Later that year a new era emerged in Auburn history – we became a basketball school. Bruce Pearl led us all on a rollercoaster ride all the way through March of 2019 as students trekked to Minneapolis to see the Tiger’s take the court in the Final Four. I watched history unfold on a laptop screen as I sold steeply priced popsicles in downtown Auburn. As the seconds ticked away in the second half, strangers held their breath alongside me as business fell to a screeching halt. Fans that stayed on the Plains congregated inside and outside bars to celebrate what we thought was our ticket to the national championship; seeing the hordes of people sprint to roll the oaks only to realize what had happened was heart wrenching. Nevertheless, Auburn celebrated and continues to cherish the fact we had made history, but I’ll say it one last time for posterity – Virginia double-dribbled.
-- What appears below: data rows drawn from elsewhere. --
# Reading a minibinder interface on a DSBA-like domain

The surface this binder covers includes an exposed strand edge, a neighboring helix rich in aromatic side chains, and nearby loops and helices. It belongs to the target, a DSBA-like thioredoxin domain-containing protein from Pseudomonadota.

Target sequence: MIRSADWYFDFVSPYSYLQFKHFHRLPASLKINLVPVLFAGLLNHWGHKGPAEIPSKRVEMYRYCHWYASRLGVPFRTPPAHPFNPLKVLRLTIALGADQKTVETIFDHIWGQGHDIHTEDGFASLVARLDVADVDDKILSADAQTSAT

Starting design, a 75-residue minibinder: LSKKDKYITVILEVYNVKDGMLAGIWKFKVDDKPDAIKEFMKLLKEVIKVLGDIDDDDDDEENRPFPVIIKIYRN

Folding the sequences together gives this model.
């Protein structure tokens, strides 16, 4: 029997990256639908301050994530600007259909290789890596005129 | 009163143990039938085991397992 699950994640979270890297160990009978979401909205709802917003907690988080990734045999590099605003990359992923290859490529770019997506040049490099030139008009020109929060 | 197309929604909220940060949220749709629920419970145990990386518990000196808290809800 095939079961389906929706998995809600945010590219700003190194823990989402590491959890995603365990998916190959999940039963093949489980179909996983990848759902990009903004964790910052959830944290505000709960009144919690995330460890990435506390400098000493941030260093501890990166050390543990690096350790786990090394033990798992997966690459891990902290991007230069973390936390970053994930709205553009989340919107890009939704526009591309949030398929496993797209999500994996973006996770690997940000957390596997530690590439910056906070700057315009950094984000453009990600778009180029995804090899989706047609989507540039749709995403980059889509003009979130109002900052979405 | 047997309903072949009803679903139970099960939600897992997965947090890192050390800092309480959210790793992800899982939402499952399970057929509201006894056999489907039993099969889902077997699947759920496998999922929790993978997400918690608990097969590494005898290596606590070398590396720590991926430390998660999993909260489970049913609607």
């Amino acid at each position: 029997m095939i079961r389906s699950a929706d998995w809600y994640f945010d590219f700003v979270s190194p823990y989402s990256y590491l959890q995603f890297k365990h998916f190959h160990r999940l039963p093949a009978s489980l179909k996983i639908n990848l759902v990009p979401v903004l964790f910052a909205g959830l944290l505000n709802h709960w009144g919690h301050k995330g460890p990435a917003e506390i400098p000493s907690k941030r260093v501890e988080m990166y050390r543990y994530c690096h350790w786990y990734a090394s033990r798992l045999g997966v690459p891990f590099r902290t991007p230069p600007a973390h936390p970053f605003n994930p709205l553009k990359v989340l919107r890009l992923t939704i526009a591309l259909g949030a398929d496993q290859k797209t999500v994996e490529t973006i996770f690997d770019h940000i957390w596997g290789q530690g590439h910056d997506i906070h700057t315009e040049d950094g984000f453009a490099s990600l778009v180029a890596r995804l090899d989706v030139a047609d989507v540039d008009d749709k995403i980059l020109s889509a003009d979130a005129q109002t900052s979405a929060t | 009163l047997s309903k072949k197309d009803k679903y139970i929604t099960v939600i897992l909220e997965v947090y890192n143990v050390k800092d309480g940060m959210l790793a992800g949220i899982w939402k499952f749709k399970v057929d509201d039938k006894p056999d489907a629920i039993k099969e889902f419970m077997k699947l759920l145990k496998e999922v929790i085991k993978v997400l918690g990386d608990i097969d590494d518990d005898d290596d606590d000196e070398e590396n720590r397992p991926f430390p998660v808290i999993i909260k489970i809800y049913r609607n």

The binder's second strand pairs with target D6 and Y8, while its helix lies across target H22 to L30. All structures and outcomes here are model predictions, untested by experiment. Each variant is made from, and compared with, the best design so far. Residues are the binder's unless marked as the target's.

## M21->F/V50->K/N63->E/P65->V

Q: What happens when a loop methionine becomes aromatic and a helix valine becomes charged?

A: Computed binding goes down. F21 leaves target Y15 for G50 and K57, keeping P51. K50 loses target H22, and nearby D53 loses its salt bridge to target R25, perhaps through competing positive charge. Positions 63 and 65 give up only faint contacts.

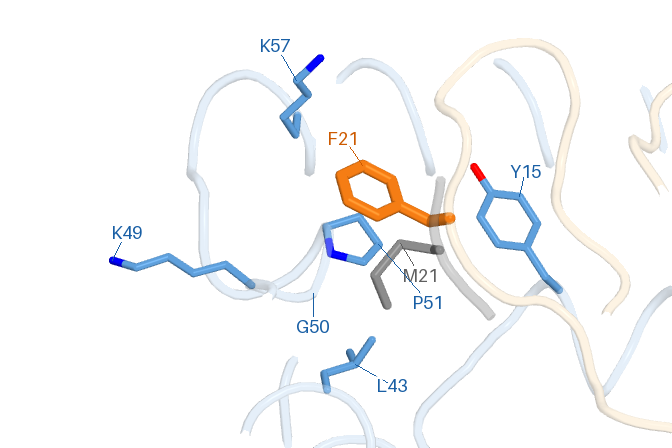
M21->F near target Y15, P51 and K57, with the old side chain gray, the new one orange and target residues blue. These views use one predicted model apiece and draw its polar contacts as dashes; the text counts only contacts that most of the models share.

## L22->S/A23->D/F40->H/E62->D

Riding high, senior year began. We started our “lasts” and looked ahead eagerly and anxiously at what lay ahead. In November we stormed Pat Dye Field – again. We partied and napped and debated whether going to class was actually worth it; senioritis is a real problem.
Spring brought a new decade and a flurry of feelings that today culminates in the conclusion of our journey. The extraordinary circumstance we now face is difficult to fathom and realize, but though it hurts today to be deprived of closure, the university’s decision to suspend congregations on campus is just.
I did not write this to tell my story, I wrote these words to give myself peace in this unprecedented situation and hopefully articulate what my fellow soon-to-be graduates are feeling. I presume to speak on behalf of many when I say thank you to the professors, advisors and friends that make Auburn special. Through the good times and bad, the Loveliest Village on the Plains has become a temporary home that has aided in molding me into the person I am today and helped define who I want to become.
These thousand words can only begin to encapsulate the broad experience we have all shared, but I believe it can all be summarized in one notable experience I had. When we jumped over the hedges for the second time, I made my way across the field with somewhat less vigor than before. Among the chaos, a girl I had never seen before looked at me with an expression of unbridled joy and screamed that this experience was “once in a lifetime,” and in that moment I could only think how I had done this before. However, in reflection I understand her elation, because overall we, the spring class of 2020, have experienced more than many alumni could have dreamed. I leave this place with unparalleled memories and a self-actualized sense of closure in knowing that our journey has truly been once in a lifetime.